Cyclic guanosine monophosphate-dependent protein kinase is targeted to intermediate filaments and phosphorylates vimentin in A23187-stimulated human neutrophils.

作者信息

Pryzwansky K B, Wyatt T A, Lincoln T M

机构信息

Department of Pathology, University of North Carolina, Chapel Hill 27599-7525.

出版信息

Blood. 1995 Jan 1;85(1):222-30.

PMID:7803796
Abstract

The effects of the calcium ionophore, A23187, on human neutrophil activation were studied in relation to the signaling mechanism of cyclic guanosine monophosphate (cGMP)-dependent protein kinase (G-kinase). Immunocytochemistry demonstrated that G-kinase translocated from a diffuse localization in the cytoplasm to the cytoskeleton after stimulation with A23187. Over a period of 5 minutes, G-kinase was transiently colocalized with the intermediate filament protein, vimentin. At 3 minutes' stimulation with A23187, colocalization of G-kinase and vimentin was predominantly confined to filaments that extended into the uropod.
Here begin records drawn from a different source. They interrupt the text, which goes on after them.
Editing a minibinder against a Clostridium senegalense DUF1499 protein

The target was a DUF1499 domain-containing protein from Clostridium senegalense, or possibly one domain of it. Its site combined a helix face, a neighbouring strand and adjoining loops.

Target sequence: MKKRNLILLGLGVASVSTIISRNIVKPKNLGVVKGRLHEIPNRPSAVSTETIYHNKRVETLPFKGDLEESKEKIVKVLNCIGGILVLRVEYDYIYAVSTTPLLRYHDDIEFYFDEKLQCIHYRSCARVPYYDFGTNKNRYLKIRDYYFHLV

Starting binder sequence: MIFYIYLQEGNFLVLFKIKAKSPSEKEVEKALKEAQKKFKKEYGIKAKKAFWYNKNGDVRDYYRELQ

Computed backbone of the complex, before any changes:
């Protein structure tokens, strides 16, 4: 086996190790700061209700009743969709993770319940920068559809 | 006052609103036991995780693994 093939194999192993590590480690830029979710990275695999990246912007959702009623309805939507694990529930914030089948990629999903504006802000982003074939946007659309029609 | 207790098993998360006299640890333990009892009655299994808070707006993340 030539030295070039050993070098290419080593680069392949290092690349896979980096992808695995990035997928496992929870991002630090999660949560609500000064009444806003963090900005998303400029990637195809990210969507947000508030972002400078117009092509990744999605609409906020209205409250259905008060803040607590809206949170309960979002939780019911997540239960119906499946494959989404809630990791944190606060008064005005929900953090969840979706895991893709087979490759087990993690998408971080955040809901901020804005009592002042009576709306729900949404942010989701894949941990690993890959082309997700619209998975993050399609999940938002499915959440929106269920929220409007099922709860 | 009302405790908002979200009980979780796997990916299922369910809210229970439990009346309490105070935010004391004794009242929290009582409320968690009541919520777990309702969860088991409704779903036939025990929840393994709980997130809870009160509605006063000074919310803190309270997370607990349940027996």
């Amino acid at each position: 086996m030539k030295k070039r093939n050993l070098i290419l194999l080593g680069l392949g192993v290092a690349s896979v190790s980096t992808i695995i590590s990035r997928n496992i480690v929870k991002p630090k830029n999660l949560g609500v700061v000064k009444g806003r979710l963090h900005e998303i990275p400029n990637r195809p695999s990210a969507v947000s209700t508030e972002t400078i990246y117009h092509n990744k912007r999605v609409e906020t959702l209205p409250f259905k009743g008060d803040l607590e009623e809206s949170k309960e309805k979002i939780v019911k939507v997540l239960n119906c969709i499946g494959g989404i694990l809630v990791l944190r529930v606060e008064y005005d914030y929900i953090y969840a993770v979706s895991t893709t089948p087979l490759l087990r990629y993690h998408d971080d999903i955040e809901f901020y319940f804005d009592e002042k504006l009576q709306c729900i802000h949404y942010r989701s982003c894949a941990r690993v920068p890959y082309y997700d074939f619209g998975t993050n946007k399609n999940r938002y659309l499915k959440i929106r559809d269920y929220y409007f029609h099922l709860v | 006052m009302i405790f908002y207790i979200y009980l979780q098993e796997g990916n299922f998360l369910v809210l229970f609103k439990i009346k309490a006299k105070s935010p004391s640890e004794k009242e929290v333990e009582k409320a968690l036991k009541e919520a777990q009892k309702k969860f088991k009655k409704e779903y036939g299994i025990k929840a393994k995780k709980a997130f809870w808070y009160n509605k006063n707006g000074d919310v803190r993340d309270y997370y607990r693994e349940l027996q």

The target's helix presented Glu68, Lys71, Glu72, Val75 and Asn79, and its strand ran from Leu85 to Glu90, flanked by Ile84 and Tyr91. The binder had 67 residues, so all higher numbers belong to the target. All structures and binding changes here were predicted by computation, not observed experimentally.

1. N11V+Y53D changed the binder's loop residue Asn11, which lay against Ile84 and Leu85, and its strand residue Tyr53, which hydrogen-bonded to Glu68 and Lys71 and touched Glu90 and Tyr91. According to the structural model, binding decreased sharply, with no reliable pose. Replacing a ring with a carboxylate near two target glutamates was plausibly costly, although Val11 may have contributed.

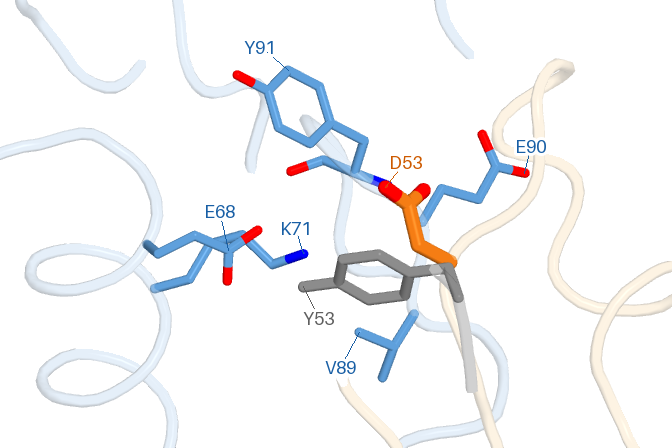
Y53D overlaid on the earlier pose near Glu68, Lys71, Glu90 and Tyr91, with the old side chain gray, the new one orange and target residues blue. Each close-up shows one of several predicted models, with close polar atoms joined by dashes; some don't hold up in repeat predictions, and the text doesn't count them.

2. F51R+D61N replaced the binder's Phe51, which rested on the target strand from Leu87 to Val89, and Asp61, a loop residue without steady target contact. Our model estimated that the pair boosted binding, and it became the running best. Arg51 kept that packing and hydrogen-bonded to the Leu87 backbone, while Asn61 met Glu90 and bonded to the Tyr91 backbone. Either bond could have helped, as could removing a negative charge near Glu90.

The time of colocalization of G-kinase and vimentin was reduced in the A23187-stimulated cell from 3 minutes to 1 minute by 8-Br-cGMP. Coincident with colocalization was an increase in cGMP levels and transient phosphorylation of vimentin in adhered A23187-stimulated cells. Phosphorylation of vimentin was maximal after 3 minutes with A23187, and was essentially over at 5 minutes. The time of phosphorylation of vimentin was also reduced from 3 minutes to 1 minute when cells were preincubated with 8-Br-cGMP and then stimulated with A23187, which suggests that cyclic adenosine monophosphate (cAMP)-dependent protein kinase does not phosphorylate vimentin in A23187-treated neutrophils. Phosphorylation of vimentin was not observed in nonactivated cells treated only with 8-Br-cGMP. The presence of the protein kinase C inhibitors, staurosporine or H-7, did not inhibit vimentin phosphorylation in A23187-treated cells, which provides supportive data that protein kinase C is not the phosphorylating enzyme. These results suggest that vimentin and G-kinase are colocalized in a Ca(2+)-dependent manner in neutrophils, and that vimentin is transiently phosphorylated by G-kinase in response to the colocalization of the two proteins. The transient redistribution of compartmentalized G-kinase represents one type of neutrophil activation mechanism.

摘要

研究了钙离子载体A23187对人中性粒细胞激活的影响,并探讨其与环磷酸鸟苷(cGMP)依赖性蛋白激酶(G激酶)信号转导机制的关系。免疫细胞化学显示,用A23187刺激后,G激酶从细胞质中的弥散定位转移至细胞骨架。在5分钟内,G激酶与中间丝蛋白波形蛋白短暂共定位。用A23187刺激3分钟时,G激酶与波形蛋白的共定位主要局限于延伸至尾足的细丝。8 - 溴 - cGMP可使A23187刺激细胞中G激酶与波形蛋白的共定位时间从3分钟缩短至1分钟。在黏附的A23187刺激细胞中,与共定位同时发生的是cGMP水平升高以及波形蛋白的短暂磷酸化。用A23187刺激3分钟后波形蛋白磷酸化达到最大值,5分钟时基本结束。当细胞先用8 - 溴 - cGMP预孵育然后用A23187刺激时,波形蛋白的磷酸化时间也从3分钟缩短至1分钟,这表明环磷酸腺苷(cAMP)依赖性蛋白激酶不会使A23187处理的中性粒细胞中的波形蛋白磷酸化。仅用8 - 溴 - cGMP处理的未激活细胞中未观察到波形蛋白的磷酸化。蛋白激酶C抑制剂星形孢菌素或H - 7的存在并不抑制A23187处理细胞中波形蛋白的磷酸化,这提供了支持性数据,表明蛋白激酶C不是磷酸化酶。这些结果表明,波形蛋白和G激酶在中性粒细胞中以钙(2 +)依赖性方式共定位,并且响应于两种蛋白的共定位,波形蛋白被G激酶短暂磷酸化。分隔的G激酶的短暂重新分布代表了中性粒细胞激活机制的一种类型。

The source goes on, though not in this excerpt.